A pesquisa foi feita com base nos presos pela Delegacia de Roubos e Furtos de Cargas (DRFC) em 2016 (até a última quinta-feira). Foram 75 capturados — 12 estão atrás das grades (tiveram a prisão preventiva decretada) e 63 conseguiram liberdade.
Desse total, 43 foram soltos na Audiência de Custódia, dois pagaram fiança e outros 18 foram soltos pelo juiz do processo. A receptação simples tem pena de um a quatro anos de reclusão e a qualificada, três a oito. No primeiro caso, é possível que o réu tenha direito à suspensão condicional do processo, no qual sequer é condenado.
O fato do crime de receptação ser sem violência também contribui para que os suspeitos possam responder o processo em liberdade. Além disso, na maioria dos casos, os juízes consideram que a prisão dos suspeitos não é necessária.
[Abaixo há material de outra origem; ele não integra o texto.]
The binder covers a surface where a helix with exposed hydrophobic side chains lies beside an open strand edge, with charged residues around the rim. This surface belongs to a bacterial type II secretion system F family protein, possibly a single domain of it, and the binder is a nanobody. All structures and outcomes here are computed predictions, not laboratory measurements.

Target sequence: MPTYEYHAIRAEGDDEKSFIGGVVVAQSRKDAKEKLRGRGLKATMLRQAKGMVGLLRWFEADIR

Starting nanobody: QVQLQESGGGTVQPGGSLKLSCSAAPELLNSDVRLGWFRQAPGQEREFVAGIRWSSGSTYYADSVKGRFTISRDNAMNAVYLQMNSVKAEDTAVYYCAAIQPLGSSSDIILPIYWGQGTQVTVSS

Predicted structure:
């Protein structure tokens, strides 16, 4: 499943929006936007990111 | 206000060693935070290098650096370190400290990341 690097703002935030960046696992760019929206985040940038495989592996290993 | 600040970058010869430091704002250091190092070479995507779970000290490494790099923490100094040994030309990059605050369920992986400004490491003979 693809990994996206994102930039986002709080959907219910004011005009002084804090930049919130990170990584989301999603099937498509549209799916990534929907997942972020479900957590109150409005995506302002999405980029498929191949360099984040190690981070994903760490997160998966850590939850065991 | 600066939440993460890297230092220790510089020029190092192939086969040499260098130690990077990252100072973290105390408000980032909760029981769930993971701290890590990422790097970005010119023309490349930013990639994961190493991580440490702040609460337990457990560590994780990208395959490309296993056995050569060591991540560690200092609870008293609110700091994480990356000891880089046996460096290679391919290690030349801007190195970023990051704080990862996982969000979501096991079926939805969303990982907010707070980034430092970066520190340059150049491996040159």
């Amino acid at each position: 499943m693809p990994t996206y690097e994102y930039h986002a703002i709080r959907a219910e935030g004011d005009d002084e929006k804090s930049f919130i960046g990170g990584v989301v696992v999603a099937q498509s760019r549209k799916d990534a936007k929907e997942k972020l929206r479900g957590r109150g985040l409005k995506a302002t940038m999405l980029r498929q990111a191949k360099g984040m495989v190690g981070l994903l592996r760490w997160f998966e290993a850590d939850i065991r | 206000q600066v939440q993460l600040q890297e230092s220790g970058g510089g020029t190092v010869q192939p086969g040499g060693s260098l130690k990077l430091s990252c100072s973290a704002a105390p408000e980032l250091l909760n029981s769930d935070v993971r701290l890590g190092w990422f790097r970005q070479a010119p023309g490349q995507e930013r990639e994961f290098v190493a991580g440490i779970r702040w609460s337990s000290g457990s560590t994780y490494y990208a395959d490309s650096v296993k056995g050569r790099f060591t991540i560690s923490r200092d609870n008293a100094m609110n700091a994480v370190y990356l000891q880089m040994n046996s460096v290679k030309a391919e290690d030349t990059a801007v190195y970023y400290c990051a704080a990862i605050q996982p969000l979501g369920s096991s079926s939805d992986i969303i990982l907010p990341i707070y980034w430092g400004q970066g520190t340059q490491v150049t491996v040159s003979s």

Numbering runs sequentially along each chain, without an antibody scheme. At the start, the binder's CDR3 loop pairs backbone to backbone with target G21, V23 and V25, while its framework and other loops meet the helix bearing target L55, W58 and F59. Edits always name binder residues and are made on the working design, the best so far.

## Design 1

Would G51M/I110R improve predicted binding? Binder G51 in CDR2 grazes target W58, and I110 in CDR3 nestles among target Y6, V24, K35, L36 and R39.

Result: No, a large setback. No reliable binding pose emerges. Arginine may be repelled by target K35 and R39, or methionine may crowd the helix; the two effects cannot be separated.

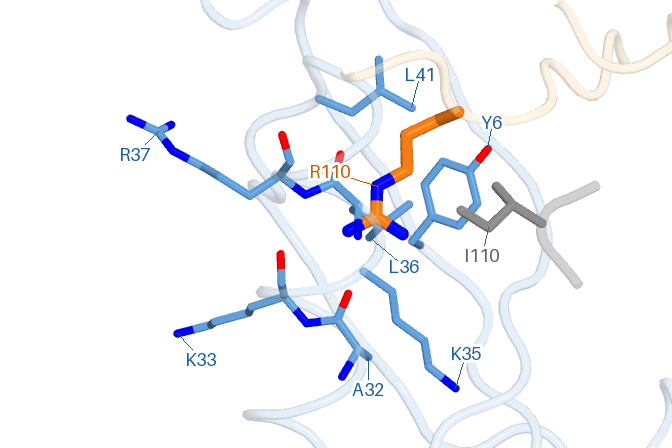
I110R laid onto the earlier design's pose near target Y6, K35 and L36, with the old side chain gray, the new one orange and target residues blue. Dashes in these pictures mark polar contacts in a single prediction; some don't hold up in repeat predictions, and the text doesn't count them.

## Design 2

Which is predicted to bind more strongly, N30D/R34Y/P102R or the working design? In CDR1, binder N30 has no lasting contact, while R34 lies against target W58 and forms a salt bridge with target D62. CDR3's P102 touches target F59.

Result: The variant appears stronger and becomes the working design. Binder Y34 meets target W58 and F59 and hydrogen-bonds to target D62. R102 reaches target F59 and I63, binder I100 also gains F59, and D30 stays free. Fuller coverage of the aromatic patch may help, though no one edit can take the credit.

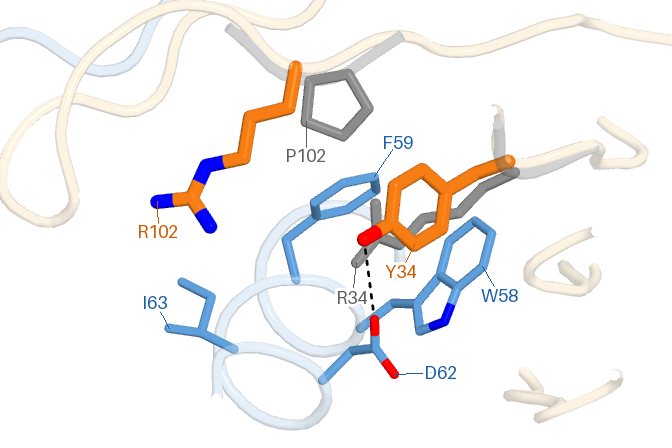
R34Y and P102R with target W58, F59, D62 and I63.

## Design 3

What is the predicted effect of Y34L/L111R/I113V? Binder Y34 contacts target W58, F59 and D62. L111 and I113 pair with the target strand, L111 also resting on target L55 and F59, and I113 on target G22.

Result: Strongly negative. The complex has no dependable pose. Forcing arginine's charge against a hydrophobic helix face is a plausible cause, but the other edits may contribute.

Um projeto de lei já aprovado na Câmara dos Deputados prevê o aumento da pena para os delitos. Ainda é preciso aprová-lo no Senado. A receptação simples passaria a ter condenação de dois a oito anos, e a qualificada, de três a dez.
A juíza Marcela Assad Caram Januthe Tavares, coordenadora das Audiências de Custódia, explica que não é razoável manter o suspeito preso durante o processo quando, no fim dele, a sentença não o colocará atrás das grades.
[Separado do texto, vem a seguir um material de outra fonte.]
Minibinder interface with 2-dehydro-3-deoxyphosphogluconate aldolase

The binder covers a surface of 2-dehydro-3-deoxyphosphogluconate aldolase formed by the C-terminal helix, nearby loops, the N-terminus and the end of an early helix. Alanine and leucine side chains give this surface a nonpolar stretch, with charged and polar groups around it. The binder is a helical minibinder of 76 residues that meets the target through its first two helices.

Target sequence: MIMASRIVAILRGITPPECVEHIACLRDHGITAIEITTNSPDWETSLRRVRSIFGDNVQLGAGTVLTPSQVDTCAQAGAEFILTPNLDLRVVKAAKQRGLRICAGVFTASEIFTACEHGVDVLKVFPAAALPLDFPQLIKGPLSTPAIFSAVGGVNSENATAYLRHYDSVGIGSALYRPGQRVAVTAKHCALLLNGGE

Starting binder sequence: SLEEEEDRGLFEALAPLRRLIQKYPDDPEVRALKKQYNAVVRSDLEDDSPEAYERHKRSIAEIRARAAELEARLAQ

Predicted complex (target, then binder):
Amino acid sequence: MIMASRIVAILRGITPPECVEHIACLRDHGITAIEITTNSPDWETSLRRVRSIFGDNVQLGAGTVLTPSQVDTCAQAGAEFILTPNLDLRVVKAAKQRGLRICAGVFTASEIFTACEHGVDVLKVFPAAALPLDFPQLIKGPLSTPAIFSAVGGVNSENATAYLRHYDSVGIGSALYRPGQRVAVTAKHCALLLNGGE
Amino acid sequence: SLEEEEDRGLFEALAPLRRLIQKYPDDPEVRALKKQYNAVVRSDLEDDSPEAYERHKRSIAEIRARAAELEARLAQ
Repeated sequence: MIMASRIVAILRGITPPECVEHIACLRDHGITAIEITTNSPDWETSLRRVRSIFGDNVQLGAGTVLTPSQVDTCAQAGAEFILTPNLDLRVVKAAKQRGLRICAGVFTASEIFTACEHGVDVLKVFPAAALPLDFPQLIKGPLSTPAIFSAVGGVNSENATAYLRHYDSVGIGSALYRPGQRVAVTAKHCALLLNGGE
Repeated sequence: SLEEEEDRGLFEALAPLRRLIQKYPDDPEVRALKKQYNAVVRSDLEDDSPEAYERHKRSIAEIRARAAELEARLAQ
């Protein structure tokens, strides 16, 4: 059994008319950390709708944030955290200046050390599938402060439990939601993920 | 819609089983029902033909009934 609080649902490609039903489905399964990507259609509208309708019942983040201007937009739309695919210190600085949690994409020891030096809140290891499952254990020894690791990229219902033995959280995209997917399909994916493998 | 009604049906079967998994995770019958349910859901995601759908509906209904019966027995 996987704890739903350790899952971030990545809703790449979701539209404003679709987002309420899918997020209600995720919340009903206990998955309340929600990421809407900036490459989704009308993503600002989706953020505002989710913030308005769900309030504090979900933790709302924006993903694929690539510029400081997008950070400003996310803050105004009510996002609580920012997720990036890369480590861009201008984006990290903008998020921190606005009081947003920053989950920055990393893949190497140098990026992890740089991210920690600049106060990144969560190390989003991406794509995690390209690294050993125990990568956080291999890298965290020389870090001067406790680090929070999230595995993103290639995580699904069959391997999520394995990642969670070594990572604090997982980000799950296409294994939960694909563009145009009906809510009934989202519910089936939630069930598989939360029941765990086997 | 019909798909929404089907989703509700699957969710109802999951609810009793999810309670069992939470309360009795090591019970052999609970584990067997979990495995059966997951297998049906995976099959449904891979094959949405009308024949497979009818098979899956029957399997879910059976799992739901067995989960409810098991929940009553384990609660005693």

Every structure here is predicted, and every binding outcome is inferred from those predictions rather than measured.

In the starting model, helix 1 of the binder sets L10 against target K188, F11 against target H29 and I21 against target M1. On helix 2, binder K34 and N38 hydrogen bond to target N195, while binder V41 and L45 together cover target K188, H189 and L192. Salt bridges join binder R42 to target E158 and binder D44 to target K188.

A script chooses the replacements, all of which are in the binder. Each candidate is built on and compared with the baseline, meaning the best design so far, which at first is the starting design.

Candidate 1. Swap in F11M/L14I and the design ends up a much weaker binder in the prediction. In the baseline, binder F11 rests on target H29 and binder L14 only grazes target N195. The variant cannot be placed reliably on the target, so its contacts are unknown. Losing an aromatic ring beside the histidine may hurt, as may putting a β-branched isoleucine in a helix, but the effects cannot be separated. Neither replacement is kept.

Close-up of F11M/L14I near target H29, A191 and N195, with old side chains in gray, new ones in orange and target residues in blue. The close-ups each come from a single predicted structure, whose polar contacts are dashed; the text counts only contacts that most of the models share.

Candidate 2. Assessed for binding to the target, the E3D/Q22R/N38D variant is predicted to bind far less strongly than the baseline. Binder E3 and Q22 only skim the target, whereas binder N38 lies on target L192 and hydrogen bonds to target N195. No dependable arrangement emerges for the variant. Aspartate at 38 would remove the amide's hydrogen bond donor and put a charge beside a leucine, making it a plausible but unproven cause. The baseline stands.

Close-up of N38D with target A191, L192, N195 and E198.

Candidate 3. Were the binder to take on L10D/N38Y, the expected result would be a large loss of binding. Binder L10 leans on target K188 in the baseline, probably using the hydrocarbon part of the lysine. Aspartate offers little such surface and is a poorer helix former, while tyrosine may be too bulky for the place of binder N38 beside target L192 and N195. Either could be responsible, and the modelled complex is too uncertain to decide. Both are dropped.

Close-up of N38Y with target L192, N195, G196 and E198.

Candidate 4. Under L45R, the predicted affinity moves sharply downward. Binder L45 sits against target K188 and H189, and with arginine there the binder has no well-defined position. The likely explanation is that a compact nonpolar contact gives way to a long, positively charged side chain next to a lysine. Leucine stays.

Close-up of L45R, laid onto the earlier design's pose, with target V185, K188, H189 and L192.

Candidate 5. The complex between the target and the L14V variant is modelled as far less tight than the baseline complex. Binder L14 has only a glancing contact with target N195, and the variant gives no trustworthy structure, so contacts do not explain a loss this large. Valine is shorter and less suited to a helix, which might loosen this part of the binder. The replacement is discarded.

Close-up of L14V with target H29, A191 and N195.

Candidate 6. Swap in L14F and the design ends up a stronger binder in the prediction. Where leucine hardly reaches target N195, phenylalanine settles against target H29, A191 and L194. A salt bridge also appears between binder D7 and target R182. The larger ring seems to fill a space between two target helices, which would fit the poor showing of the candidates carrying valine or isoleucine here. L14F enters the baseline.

— Muitas vezes, também não temos informações sobre a carga roubada na Custódia. Temos poucos dados e ficamos sem subsídios. Não podemos piorar a situação do custodiado por suposição — explica a magistrada.
Exceções à regra, na última quinta-feira dois suspeitos presos por receptação qualificada — Diego Quintela Ventura Lima e Diego Pereira da Costa — foram mantidos atrás das grades pela juíza Sabrina de Borba Britto, da Audiência de Custódia. Ambos estavam com parte de uma carga de celulares avaliada em R$ 8 milhões, roubada no fim de semana passado. Em sua decisão, a juíza afirma que apesar de receptação ser um crime sem violência, “incentiva crimes anteriores”, já que a carga apreendida foi produto de um roubo praticado com emprego de diversas armas de fogo.
Delegado titular da Delegacia de Roubos e Furtos de Cargas, Maurício Mendonça afirma que os criminosos correm o risco de serem pegos porque a punição é branda.
É possível diminuir o roubo de cargas combatendo a receptação?
É complicado, com a legislação atual. A receptação fomenta o roubo. As cargas não são roubadas para consumo dos ladrões, mas sim porque eles sabem que haverá alguém para comprar as mercadorias.
Seria necessário endurecer a punição à receptação?
Acredito na efetividade das penas de caráter administrativo, como, por exemplo, cassar o CNPJ ou alvará das empresas que forem flagradas comprando produtos roubados. Já há um projeto de lei para isso. A maioria dos nossos presos em flagrante por receptação são comerciantes que atuam regularmente.
E não seria necessário também aumentar a pena pela receptação?
Defendo que haja uma agravante para a receptação de carga roubada apenas. Hoje, eles (ladrões) preferem correr o risco de praticar o crime pois, se forem pegos, a punição é extremamente branda.